On the matter of participation, for those running this cooperative, it was interesting to find that gig workers typically know their earning patterns are manipulated by algorithms – often resonating that “I have a theory about it, and how I can change the outcomes.” They want the digital tools to understand their data, and to gain more from it as a community of workers beyond what is afforded to them under large companies.

Who is the collective?’ : Decolonising data governance discourse

This Deep Dive also raised pertinent questions surrounding the language, power dynamics, and cultural nuances of data protection and management discourse. When we think about cooperatives as the ‘individual opting into a collective for common good,’ how are we defining this ‘good’? How many collectives are out there, who is defining the collective and where is the space for the marginalised, the more vulnerable within data envisioned as a collective? If one does not weigh these questions, how can one move toward a truly equitable data economy – one that does not end up appealing to systemic concepts that have harmed vulnerable communities.

A pure individualist vision of the data economy holds the risk of weaponisation against minorities or vulnerable communities. Notions of ‘greater good’ have historically ignored minorities, and it is important to protect these communities from opting into their own oppression through a possibly utilitarian conception of data governance. As such, Eurocentric technology and data governance solutions must be rethought in a way that empowers oppressed communities rather than adding another layer to existing disadvantages. Further, a lot of the marginalised members of a cooperative may have epistemic disadvantages even if they are part of a collective governance group. There is certainly a need to empower individuals in the data economy, but this restructuring must involve weaker sections as well – without oppressing them further or structurally infantilising their agency.
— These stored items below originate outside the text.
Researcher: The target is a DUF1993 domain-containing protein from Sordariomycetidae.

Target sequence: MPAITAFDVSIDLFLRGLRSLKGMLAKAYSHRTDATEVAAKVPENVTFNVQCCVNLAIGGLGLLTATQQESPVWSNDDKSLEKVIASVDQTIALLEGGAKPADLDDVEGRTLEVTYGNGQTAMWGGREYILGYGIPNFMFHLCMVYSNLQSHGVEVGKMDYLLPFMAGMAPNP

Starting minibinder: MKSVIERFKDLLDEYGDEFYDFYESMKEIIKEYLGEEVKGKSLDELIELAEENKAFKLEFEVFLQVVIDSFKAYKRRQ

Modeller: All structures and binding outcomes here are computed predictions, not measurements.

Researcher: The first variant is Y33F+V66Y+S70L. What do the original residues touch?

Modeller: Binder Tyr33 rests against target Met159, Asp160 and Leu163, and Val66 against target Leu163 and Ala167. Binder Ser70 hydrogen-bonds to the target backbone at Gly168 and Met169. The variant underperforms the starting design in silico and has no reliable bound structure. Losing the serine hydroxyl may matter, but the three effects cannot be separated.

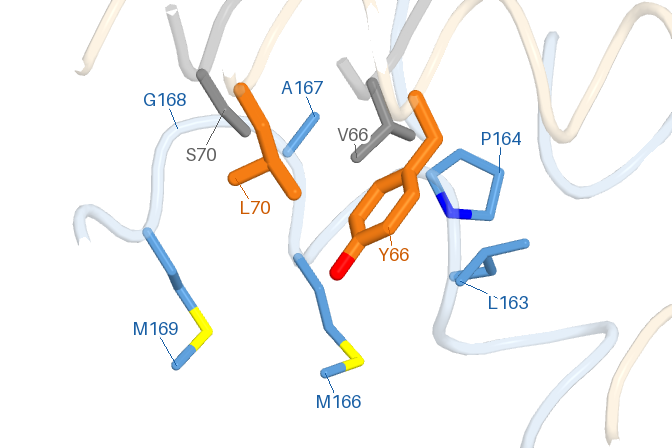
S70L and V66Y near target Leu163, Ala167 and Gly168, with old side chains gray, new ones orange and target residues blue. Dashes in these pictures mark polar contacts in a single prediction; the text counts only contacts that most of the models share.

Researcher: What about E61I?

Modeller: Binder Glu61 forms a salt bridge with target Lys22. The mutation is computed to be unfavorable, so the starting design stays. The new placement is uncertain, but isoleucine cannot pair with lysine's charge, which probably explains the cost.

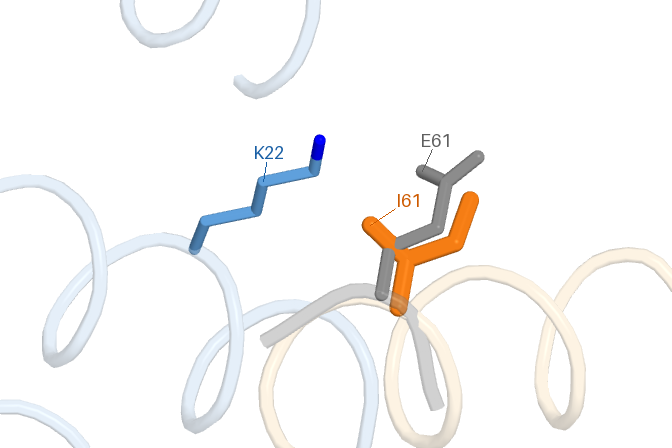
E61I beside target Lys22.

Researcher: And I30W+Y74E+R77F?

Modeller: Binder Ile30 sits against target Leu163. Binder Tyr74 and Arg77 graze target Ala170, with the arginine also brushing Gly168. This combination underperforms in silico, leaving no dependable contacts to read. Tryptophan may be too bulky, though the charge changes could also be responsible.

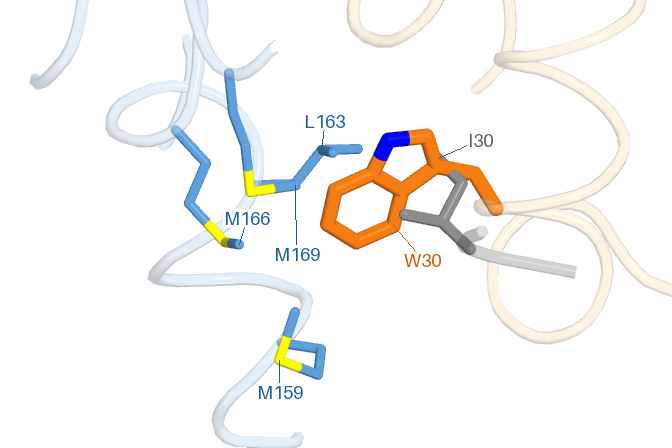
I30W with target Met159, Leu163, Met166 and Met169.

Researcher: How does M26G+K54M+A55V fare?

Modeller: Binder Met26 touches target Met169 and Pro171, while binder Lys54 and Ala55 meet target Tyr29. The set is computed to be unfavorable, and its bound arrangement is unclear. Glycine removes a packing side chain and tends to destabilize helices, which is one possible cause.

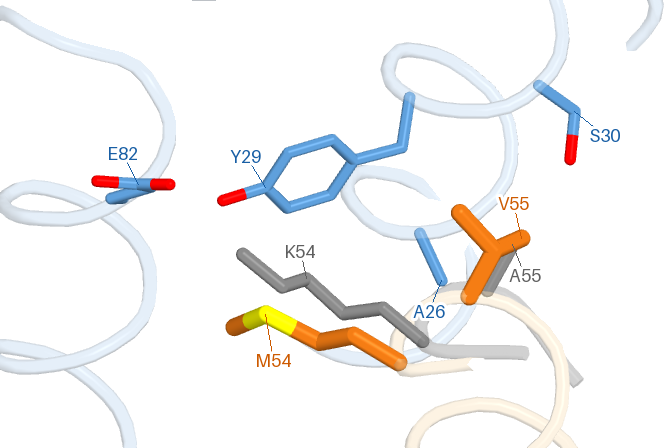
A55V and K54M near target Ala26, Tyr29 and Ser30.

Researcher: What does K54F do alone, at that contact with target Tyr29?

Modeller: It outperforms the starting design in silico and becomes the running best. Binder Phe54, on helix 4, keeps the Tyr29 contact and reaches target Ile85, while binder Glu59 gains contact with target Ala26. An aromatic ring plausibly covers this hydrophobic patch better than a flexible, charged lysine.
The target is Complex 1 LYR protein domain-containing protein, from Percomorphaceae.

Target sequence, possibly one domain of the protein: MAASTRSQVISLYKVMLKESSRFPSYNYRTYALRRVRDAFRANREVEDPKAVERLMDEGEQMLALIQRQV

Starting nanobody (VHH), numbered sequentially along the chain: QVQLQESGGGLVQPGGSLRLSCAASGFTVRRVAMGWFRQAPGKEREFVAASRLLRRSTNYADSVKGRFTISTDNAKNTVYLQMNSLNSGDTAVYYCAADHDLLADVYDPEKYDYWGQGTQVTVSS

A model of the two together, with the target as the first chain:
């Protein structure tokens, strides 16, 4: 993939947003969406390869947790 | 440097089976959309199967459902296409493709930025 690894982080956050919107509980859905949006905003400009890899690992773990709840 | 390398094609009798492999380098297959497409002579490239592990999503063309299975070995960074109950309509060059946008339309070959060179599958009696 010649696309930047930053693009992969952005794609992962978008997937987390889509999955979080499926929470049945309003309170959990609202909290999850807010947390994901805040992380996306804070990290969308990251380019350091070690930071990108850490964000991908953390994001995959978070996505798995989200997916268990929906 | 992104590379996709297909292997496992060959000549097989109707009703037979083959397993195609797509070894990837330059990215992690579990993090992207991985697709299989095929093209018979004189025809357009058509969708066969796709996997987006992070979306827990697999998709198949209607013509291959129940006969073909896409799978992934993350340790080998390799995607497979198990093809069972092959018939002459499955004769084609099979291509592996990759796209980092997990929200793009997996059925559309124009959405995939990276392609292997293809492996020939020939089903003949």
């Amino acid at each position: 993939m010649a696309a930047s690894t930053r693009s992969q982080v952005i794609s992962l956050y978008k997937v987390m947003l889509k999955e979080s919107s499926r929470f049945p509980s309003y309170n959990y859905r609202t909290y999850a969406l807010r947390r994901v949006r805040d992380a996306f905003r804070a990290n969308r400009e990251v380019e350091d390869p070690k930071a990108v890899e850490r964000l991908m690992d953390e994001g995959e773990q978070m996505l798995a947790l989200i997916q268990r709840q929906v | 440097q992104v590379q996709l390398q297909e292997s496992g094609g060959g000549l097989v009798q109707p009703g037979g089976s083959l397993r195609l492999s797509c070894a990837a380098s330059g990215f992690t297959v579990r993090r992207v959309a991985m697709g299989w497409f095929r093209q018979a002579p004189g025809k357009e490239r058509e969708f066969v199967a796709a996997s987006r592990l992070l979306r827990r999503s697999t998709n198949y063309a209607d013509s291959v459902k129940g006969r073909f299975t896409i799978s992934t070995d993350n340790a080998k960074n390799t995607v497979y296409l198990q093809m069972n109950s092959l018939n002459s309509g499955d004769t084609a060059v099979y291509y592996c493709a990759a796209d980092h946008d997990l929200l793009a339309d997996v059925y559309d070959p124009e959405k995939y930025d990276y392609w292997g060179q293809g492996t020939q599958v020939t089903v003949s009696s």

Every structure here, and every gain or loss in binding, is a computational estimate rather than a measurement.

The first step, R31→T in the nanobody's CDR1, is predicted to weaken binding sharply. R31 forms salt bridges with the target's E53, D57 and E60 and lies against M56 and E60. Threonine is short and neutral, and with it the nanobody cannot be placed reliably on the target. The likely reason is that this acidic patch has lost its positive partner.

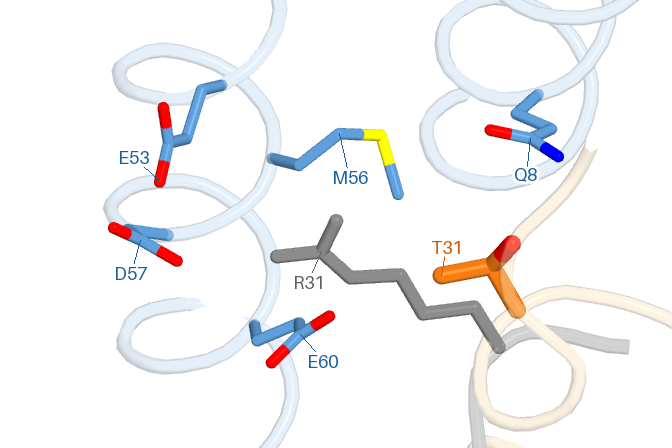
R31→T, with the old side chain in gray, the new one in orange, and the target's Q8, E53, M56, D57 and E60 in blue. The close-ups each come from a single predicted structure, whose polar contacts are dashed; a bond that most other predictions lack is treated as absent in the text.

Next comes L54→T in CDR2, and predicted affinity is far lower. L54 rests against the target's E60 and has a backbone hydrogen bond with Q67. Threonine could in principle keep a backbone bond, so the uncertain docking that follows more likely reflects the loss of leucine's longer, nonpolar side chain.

In closing, perhaps the need of the hour is larger than what may be considered ‘a group of people deciding for many others.’ Perhaps newer conceptions of democratic data governance must seek to empower not just ‘citizenry at large,’ but look to add complexity to the concept of the citizenry and ask who has agency within it. How can we use data and unlock its value to address a challenge as old as time – meaningfully bridging the gap for the vulnerable sections of our society?